Mr. Wieske also noted that OCI is working with the Health Insurance Risk Sharing Plan (“HIRSP”) on legislation to prepare for HIRSP to shut down at year end. In response to a question, he said that HIRSP enrollees will be notified as soon as possible after the legislation passes, and HIRSP CEO Amie Goldman said they have a comprehensive communication plan. In response to a question about rate shock for HIRSP enrollees, Mr. Wieske said Wisconsin doesn't fund its plan like other states, so it is stuck with this situation under the ACA — we will have to assume all 24,000 HIRSP enrollees will hit the market on January 1, 2014 and hope the ACA risk mitigation will work. Ms.

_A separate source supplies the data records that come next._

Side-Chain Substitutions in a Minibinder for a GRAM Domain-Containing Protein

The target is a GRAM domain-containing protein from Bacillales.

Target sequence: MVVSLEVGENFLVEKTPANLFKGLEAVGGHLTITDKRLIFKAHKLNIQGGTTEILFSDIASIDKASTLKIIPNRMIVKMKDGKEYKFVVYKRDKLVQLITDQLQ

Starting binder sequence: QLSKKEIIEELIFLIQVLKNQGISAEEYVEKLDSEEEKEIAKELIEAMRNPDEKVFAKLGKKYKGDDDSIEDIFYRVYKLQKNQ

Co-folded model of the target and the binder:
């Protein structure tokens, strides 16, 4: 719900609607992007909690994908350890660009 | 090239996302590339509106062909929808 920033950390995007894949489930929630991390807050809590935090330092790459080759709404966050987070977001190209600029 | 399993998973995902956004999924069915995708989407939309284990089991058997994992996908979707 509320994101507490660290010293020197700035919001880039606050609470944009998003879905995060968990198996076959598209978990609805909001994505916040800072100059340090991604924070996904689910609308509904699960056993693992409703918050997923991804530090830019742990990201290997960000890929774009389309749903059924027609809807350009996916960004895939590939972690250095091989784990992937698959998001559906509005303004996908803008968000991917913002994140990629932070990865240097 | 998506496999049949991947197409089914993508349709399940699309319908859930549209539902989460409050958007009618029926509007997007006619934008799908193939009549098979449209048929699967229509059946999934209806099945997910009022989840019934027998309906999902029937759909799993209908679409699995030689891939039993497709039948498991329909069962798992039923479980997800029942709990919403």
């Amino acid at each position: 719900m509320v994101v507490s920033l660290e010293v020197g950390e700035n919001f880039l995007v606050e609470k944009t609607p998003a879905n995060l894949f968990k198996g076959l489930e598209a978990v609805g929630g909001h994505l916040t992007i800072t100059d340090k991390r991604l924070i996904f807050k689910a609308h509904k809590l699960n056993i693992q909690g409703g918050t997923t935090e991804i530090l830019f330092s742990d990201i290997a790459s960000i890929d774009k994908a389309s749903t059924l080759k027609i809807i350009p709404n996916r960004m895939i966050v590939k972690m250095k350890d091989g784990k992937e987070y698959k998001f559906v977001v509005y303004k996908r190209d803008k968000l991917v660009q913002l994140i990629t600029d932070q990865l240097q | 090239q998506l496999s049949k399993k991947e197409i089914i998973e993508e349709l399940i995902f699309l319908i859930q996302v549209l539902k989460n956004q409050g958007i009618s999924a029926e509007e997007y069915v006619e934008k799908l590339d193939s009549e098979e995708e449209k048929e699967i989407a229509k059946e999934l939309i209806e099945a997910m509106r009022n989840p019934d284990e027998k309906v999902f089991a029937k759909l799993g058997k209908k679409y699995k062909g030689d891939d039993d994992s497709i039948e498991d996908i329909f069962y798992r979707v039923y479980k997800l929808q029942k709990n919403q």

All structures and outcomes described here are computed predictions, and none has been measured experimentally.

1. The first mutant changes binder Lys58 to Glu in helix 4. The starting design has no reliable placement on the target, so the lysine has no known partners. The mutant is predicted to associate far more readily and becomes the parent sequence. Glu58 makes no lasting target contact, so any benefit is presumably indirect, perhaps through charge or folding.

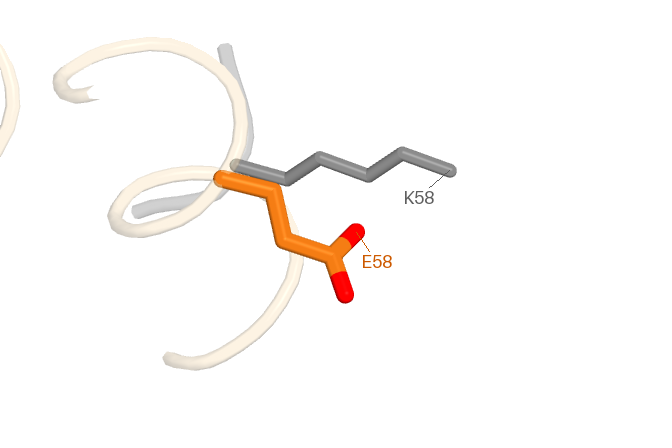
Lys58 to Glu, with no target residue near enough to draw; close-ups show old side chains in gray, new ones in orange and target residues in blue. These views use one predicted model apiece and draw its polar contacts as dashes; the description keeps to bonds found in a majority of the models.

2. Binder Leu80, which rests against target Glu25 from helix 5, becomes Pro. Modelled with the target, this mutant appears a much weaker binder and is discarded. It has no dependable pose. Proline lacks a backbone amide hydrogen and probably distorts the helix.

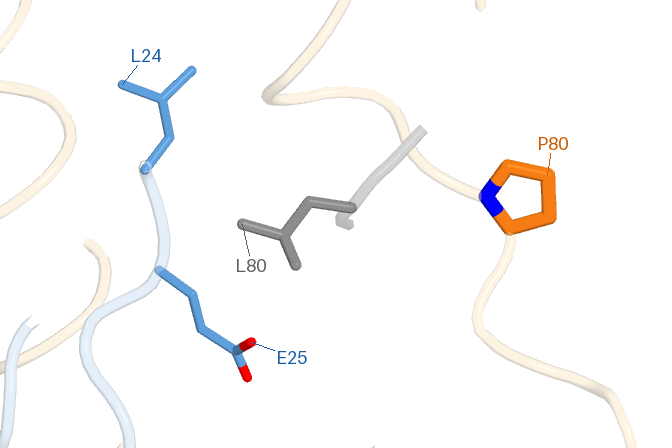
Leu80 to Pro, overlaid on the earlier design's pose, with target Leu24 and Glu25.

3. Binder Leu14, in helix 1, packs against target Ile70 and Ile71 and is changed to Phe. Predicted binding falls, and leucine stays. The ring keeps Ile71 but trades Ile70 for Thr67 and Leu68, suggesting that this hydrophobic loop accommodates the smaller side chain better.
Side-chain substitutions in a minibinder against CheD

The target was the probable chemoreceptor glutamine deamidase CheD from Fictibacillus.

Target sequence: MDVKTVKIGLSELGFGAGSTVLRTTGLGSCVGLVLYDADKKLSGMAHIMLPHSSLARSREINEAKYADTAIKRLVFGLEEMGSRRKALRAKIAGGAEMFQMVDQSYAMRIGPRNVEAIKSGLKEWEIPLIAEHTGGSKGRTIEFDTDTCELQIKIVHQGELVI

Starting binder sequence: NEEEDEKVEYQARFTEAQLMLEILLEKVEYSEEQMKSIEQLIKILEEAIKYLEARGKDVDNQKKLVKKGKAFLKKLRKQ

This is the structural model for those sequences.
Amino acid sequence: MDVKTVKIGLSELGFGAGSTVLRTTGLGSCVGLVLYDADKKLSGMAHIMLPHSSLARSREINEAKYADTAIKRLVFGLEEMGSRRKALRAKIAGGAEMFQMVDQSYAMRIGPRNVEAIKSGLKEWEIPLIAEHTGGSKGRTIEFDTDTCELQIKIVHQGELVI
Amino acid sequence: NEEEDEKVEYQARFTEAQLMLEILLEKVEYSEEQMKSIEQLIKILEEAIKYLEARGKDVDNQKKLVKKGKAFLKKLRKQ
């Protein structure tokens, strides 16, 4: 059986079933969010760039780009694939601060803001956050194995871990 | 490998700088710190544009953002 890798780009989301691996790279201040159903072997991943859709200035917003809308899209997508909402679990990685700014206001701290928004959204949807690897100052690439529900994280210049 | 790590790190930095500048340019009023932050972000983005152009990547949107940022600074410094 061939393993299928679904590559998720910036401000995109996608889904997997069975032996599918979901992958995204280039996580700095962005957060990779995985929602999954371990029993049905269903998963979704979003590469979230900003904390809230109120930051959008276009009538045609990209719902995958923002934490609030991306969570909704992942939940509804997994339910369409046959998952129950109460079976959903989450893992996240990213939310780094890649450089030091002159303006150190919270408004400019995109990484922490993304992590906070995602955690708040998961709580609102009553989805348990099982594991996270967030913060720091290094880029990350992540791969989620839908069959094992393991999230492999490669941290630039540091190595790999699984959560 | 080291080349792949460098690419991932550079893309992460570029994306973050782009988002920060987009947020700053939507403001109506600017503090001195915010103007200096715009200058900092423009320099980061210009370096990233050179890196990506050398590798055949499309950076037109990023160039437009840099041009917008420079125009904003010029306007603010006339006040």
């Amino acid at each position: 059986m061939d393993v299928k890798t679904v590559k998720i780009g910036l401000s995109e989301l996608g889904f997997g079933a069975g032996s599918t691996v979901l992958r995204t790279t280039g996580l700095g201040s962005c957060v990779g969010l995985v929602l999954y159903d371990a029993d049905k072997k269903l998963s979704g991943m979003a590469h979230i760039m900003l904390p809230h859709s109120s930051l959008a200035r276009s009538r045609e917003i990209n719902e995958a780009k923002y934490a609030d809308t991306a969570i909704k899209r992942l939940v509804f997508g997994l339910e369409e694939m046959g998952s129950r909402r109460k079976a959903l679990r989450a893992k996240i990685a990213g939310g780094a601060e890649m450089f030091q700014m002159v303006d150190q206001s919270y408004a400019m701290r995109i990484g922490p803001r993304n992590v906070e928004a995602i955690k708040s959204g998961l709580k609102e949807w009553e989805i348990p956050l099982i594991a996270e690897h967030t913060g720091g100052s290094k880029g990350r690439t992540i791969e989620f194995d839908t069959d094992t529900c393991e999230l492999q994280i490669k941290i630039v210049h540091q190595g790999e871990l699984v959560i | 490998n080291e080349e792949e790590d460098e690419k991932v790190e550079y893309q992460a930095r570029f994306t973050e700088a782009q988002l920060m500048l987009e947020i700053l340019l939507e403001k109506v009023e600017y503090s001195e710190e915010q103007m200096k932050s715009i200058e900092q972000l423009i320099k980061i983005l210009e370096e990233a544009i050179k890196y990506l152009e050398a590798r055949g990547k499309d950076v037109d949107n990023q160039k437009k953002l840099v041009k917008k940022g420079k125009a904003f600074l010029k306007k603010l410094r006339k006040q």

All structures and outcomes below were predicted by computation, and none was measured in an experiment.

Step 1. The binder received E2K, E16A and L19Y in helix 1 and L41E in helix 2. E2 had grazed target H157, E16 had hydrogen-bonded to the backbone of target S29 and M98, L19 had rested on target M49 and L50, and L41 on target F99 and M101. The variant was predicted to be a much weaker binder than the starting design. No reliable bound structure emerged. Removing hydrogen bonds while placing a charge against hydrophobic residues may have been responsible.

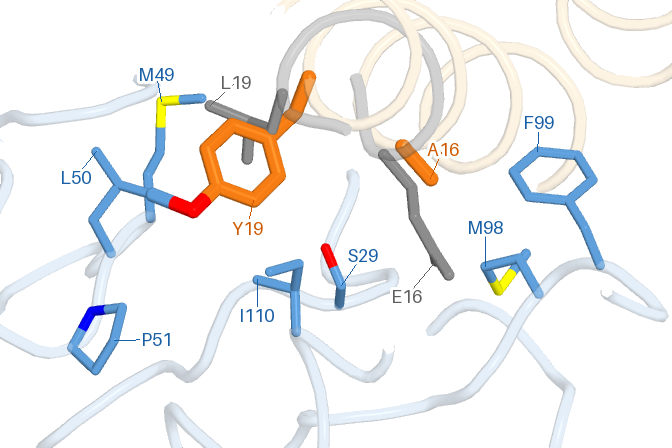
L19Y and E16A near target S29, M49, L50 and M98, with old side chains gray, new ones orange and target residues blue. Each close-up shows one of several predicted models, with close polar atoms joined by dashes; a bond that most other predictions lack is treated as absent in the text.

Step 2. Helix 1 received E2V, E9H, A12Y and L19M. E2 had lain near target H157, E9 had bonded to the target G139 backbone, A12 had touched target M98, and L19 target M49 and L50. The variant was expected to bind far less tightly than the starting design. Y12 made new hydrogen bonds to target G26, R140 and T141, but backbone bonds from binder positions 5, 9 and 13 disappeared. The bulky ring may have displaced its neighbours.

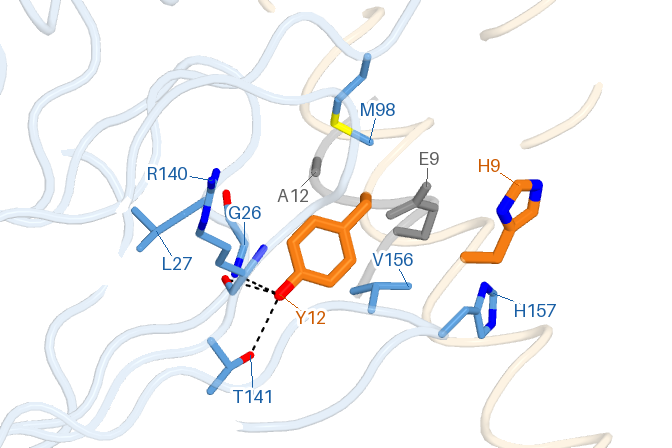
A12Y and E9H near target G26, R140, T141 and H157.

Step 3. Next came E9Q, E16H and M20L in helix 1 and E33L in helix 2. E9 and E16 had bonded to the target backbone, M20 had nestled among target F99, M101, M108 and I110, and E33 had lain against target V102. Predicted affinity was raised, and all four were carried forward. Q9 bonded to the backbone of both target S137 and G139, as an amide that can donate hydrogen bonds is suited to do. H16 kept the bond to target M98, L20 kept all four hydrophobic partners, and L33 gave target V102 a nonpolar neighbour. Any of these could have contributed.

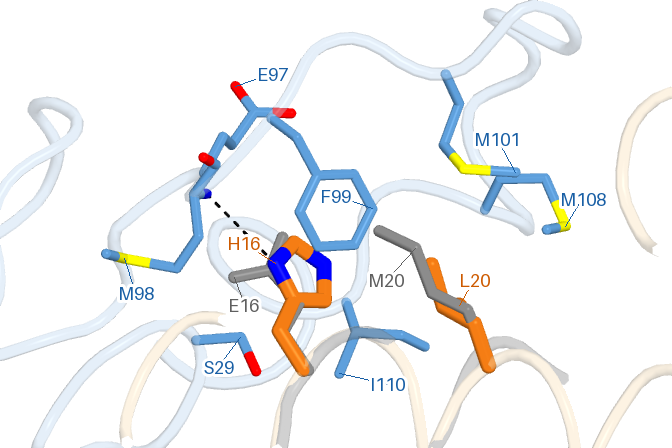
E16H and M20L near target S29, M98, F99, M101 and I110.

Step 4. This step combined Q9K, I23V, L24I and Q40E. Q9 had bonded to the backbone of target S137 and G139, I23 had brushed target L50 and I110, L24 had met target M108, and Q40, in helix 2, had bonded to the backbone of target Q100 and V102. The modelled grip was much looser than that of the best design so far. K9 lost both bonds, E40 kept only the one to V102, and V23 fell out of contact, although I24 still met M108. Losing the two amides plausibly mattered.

Goldman said transitioning to the private market during the ACA’s first year is the best bet for HIRSP enrollees.
J.P. Wieske said OCI is still working on a list of other necessary legislation or rulemaking, and reaches out to individual stakeholders in that regard and is always willing to hear from others. In response to a question, he said revising or eliminating the uniform small employer application is on that list.
Small Business Regulatory Review Board. Mr. Wieske said that this group has issued its report on the impact of old, current, and new regulations and statutes on small business. The Assembly is looking at these laws line by line, and OCI is open to their suggestions.
Service Fee and Billing and Collection Agreements. OCI attorney Julie Walsh said OCI has received inquiries on whether service fees under contracts among brokers, insurers, and large groups is premium. The answer is “no” for groups of more than 50. In response to a question, Ms. Walsh said OCI is not considering similar treatment for small groups at this time.